WASHINGTON -- Sen. Patty Murray, D-Wash., repeatedly asked Energy Secretary Steven Chu if he could show any scientific basis for terminating Yucca Mountain, Nev., as the nation's nuclear repository during a congressional hearing Thursday.
Other knowledge and other conditions e-volved that made Yucca Mountain in-creasingly not look "like an ideal choice," Chu answered initially at an Energy Appropriations Subcommittee hearing. He was looking down, the ease with which he had answered previous questions in the hearing gone.
But was there scientific evidence, Murray pressed.
"It was an unfolding of issues that continued," Chu said, adding that President Obama made very clear that it's not an option.
But was there scientific evidence behind that decision, Murray asked again.
She came to the hearing "very dismayed" that a day earlier the Department of Energy had filed to permanently withdraw the licensing application for Yucca Mountain, which was planned to hold high-level radioactive waste and irradiated fuel from the Hanford nuclear reservation.
"Over the last 30 years, Congress, independent studies and previous administrations have all pointed to, voted for and funded Yucca Mountain as the nation's best option for a nuclear repository," Murray said.
"And in concert with those decisions, billions of dollars and countless work hours have been spent at Hanford and nuclear waste sites across the country in an effort to treat and package nuclear waste that will be sent there," she
said. "Without a repository, those sites and the communities that support
them have been left in limbo."
There have been changes since work began on Yucca Mountain, including a Supreme Court ruling that the repository must protect the environment from the waste not just for 10,000 years, but a million years, Chu said.

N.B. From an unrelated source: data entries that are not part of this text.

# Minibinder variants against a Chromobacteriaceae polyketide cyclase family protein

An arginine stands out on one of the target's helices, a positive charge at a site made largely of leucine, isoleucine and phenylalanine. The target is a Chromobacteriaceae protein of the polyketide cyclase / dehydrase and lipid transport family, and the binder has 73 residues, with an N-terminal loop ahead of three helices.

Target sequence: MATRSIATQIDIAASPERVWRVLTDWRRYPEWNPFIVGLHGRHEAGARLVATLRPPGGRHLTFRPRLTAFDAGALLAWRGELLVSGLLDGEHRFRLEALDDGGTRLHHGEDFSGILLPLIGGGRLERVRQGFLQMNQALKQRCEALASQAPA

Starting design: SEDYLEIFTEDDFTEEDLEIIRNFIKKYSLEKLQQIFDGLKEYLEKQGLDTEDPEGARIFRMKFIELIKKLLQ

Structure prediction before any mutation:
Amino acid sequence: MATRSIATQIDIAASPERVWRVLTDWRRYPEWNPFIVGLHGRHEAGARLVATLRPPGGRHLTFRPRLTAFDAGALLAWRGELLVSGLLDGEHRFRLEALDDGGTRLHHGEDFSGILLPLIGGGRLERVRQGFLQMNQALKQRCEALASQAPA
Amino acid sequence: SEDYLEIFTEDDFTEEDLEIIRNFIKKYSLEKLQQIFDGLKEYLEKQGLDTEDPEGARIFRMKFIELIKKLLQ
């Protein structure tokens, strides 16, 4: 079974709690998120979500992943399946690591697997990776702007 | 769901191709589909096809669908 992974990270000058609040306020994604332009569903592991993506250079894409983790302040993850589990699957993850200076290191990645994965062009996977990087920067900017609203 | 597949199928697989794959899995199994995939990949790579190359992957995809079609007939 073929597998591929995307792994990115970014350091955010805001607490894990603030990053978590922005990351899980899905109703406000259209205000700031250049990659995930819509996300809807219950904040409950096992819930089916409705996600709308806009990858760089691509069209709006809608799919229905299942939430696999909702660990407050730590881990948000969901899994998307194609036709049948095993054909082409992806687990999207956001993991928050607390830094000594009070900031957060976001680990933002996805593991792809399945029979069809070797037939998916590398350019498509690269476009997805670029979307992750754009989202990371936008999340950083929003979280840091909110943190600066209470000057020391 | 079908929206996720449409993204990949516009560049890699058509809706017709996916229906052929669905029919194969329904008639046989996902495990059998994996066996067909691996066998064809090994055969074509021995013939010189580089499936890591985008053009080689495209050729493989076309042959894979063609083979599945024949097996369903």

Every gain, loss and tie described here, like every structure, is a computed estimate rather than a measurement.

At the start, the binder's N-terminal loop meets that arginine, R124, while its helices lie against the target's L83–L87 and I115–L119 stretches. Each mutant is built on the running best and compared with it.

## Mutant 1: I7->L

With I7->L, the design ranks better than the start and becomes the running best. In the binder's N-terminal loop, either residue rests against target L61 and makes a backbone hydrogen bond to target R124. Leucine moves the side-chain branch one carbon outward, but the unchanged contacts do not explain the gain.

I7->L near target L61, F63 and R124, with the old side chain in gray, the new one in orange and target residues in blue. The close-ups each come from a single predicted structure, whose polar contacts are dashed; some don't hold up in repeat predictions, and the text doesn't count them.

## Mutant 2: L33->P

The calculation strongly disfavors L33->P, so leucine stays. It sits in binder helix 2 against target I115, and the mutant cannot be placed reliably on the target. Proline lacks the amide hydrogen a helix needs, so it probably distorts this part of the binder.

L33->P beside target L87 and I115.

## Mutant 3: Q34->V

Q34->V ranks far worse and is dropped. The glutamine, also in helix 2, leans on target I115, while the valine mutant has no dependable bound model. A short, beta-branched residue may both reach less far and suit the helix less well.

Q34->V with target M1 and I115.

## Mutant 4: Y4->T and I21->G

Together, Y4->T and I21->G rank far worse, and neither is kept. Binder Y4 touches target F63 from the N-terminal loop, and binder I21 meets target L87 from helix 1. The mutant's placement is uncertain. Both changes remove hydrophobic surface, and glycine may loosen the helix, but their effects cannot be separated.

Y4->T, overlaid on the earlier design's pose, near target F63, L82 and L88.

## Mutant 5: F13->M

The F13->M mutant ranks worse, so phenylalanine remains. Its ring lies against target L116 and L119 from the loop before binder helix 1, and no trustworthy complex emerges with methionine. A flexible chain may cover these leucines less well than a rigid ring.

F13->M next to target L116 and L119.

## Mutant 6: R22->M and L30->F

Radioactive dating has shown that other sites, like salt domes, have been inherently stable for longer than a million years, he said. That's very different than Yucca Mountain, which has deep fissures that would be saturated with water if climate changes, he said.
In addition, the salt in salt domes would ooze around the waste, making the disposal permanent, he said.

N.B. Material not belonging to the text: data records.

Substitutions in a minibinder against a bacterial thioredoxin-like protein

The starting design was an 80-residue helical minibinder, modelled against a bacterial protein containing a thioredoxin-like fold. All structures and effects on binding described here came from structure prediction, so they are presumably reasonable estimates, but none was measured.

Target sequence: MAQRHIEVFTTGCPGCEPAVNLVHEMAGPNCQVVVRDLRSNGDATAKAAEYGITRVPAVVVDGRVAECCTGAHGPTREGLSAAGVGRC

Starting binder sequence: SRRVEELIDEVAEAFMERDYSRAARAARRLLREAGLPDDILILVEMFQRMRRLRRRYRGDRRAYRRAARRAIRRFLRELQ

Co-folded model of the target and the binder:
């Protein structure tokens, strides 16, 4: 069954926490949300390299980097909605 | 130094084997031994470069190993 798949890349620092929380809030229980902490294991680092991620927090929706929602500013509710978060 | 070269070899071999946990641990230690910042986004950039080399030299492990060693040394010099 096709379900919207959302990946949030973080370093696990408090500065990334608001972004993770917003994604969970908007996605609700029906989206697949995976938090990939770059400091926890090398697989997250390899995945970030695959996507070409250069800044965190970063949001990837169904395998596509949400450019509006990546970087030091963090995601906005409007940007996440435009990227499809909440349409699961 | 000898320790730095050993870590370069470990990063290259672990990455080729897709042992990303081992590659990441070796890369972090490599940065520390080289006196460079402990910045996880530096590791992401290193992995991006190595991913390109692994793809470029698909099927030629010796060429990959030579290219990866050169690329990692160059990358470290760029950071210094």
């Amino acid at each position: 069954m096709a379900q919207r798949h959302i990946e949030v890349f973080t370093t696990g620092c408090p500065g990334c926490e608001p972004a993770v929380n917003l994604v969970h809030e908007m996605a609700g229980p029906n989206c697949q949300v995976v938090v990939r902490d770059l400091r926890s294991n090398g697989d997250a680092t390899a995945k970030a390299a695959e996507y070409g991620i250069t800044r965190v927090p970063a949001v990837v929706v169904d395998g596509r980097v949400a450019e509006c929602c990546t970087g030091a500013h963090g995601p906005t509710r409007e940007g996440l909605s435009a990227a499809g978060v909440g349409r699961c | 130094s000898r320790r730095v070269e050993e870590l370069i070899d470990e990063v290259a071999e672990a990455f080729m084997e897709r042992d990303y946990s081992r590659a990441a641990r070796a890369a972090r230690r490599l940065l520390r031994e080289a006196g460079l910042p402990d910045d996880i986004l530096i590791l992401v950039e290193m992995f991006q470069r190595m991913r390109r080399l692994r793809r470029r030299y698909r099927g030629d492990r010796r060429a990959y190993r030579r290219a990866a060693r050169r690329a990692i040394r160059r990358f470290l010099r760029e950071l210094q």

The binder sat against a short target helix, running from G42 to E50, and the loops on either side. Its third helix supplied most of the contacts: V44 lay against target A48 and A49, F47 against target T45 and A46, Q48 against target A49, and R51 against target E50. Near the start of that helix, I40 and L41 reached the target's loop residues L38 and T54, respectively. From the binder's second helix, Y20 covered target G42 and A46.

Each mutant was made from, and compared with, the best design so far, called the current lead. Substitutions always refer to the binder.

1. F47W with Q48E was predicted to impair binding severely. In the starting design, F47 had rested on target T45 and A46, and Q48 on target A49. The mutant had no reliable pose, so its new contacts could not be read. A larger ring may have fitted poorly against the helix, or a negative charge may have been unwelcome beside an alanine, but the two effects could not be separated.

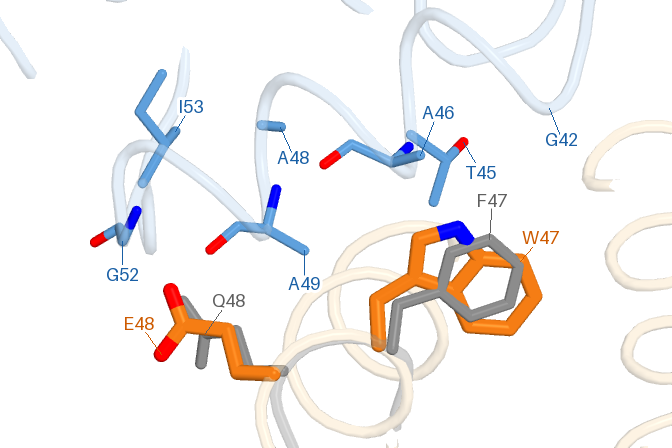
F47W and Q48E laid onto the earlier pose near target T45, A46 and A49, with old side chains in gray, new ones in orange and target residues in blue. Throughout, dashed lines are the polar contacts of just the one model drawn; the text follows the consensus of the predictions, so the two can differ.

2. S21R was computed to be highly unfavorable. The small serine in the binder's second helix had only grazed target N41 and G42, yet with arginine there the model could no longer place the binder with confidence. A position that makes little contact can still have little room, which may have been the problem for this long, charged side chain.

It's the sort of issue that will be considered by the newly named blue ribbon commission that will study options for disposal of nuclear weapons waste and options for the nation's used commercial nuclear fuel, he said.
Murray responded that less-studied options could prove to have problems as they are investigated to the extent that Yucca Mountain has been.
"We can't just unilaterally take one site out of the equation," she said.
She also asked Chu if any communities near former nuclear weapon sites, including the Tri-Cities, had been consulted in the DOE decision to terminate Yucca Mountain.
They had not, Chu said, but DOE has a legal obligation to remove high-level radioactive waste that it takes very seriously. The blue ribbon commission will be making suggestions, possibly including changes in legislation, that "will allow for a comprehensive, sensible approach to the back-end of the fuel cycle," he said.
"I don't believe science can say Yucca Mountain is the ideal site given what we know today and what can be developed in the next 50 years," he said.
Murray also questioned Chu about the Obama administration's proposed Hanford budget for fiscal 2011. It includes a $50 million shortfall for ground water cleanup and protection, she said.
"These budgets aren't put together just by wishing or magic," she said. "DOE works with the regulators, they work with communities, they agree on milestones."
The proposed budget is adequate to meet legal obligations, Chu said, adding that he consistently has supported DOE's environmental cleanup program.
Chu had the last word, pointing out that some of DOE's large environmental cleanup projects have a troubling history of falling behind schedule and exceeding their budgets.